Q: Can Qoppa’s Java PDF library, jPDFProcess, create linearized PDF documents and save existing PDF documents as linearized?
A: Yes, jPDFProcess can create linearize PDF documents.
To linearize a PDF document with jPDFProcess, 2 simple lines of code do the trick:
PDFDocument myPDF= new PDFDocument(“file.pdf”); myPDF.saveDocumentLinearized(new FileOutputStream(“linearizedfile.pdf”)); |
What is PDF linearization and why are PDF documents linearized?
A linearized PDF, also called sometimes “Web Optimized” or “Fast Web View” enabled PDF, is a PDF file that has all the objects ordered in a specific way and with a couple of additional special objects added. The linearized PDF format is completely compatible with the regular pdf format, and a viewer does not need to know anything about linearization to process a linearized PDF .
The purpose of linearization is so that a viewer that does understand the linearization format can display the first page in the document as quickly as possible over a potentially slow network connection and then to subsequently jump to any other individual page requested by the user as quickly as possible, without ever having to download data that is only required for other pages.
A linearized PDF file starts with a linearization dictionary, a cross reference table for all of the first page objects, a special PDF stream object called the hint stream, and then all of the objects needed to render the first page. After that all of the objects for all the other pages appear in the file grouped by the page they belong to or, if used by more than one page, in the shared object group. And finally any objects not necessarily needed for page rendering appear followed by a cross reference table for the non-first page objects.
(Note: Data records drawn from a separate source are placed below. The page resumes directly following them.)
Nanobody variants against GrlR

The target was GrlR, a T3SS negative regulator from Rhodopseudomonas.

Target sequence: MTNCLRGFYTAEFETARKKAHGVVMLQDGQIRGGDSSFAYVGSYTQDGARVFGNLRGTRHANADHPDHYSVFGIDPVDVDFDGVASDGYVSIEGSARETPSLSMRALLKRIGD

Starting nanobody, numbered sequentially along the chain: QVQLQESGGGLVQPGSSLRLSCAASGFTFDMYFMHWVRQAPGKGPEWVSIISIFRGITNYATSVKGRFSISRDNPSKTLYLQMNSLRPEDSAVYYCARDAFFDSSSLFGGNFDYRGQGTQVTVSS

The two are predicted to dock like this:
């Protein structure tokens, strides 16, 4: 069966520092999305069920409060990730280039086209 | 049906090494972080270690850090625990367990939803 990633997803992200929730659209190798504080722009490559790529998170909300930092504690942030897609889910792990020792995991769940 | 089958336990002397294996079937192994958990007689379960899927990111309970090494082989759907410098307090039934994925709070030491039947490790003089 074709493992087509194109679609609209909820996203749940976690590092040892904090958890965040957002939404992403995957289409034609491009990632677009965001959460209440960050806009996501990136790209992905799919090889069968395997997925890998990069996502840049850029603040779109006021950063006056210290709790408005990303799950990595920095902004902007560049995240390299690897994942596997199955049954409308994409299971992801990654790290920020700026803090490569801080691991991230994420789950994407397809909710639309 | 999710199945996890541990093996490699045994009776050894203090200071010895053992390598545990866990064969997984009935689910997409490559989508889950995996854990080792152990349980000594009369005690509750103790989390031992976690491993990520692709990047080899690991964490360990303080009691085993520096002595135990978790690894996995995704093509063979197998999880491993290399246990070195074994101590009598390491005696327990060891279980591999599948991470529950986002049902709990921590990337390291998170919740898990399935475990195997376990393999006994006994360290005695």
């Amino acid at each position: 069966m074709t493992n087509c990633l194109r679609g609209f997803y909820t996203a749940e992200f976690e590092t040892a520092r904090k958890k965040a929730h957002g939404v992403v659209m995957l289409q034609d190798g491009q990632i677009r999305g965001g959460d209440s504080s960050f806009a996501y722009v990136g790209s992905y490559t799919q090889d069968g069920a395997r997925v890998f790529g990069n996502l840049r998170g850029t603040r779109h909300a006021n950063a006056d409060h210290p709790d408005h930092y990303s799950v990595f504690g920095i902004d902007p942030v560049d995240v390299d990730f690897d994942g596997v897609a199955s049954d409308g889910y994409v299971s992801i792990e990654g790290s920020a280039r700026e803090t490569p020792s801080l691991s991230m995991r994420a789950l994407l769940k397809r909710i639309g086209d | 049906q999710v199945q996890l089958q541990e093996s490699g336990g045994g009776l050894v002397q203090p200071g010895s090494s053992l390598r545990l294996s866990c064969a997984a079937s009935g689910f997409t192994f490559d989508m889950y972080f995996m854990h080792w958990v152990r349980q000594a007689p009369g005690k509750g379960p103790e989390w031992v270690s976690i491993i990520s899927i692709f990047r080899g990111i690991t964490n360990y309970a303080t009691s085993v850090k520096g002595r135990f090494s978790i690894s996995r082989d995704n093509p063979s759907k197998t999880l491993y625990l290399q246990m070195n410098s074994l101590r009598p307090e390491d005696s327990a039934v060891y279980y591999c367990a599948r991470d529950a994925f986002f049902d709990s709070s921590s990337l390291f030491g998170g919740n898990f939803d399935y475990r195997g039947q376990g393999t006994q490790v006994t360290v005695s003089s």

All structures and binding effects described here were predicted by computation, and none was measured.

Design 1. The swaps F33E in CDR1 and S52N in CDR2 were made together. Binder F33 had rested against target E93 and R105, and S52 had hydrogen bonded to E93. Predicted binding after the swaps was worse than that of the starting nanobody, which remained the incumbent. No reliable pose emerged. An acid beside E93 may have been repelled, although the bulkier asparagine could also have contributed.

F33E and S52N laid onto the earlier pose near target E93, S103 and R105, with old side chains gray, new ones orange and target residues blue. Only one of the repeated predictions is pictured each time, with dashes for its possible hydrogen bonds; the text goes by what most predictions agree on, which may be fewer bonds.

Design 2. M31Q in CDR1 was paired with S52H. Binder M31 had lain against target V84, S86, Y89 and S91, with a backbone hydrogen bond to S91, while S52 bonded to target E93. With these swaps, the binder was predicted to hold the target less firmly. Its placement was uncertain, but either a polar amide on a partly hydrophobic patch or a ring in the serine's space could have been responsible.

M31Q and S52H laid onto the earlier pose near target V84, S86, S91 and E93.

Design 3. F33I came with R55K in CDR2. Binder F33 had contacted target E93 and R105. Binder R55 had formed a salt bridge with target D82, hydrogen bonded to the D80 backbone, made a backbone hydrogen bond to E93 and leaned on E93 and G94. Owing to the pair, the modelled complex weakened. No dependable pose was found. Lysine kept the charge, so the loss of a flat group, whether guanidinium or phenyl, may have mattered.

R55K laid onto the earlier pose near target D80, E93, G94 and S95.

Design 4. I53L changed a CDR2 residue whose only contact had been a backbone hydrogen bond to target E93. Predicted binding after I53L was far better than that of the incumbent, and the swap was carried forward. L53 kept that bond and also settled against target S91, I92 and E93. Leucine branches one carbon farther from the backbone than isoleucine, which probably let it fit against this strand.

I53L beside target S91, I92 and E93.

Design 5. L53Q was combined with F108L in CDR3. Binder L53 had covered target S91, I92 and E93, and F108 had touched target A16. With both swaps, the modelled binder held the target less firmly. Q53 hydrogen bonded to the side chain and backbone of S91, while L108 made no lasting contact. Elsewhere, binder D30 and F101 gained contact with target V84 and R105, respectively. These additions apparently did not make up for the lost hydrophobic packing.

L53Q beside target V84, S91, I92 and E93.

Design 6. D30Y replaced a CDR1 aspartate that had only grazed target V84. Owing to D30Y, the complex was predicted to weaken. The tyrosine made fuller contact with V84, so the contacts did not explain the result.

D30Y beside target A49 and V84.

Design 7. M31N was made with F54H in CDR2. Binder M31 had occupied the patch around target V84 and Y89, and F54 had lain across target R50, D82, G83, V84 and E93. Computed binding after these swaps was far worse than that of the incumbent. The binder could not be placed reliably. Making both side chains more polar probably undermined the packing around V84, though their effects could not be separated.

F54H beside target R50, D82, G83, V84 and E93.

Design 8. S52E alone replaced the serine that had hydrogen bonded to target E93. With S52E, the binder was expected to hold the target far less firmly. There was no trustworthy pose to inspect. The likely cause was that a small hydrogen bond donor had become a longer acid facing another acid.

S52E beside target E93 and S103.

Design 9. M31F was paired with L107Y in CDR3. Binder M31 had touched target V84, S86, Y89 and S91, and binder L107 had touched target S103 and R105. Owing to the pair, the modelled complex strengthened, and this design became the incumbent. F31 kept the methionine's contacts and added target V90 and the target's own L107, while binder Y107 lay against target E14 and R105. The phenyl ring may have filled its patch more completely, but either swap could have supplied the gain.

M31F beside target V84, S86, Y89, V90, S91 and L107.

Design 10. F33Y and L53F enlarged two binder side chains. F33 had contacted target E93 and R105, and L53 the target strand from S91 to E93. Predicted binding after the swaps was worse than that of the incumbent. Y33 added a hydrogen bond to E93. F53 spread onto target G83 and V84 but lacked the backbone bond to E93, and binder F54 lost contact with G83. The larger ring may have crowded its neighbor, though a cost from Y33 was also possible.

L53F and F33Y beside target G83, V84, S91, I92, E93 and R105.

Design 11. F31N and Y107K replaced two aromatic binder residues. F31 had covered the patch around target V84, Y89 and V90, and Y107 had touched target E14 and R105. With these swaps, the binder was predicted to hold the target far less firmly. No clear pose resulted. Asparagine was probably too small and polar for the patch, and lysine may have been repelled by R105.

The hint stream is a compact table that can tell a linearization aware viewer which objects are required for any one page, and the file offsets of each of those objects. That way the viewer need only download the first part of the file up to the end of the hint stream, and then send download requests for specific file segments to a web server to be able to display any other page the user may wish to view (e.g. by following a link in the bookmarks, etc.)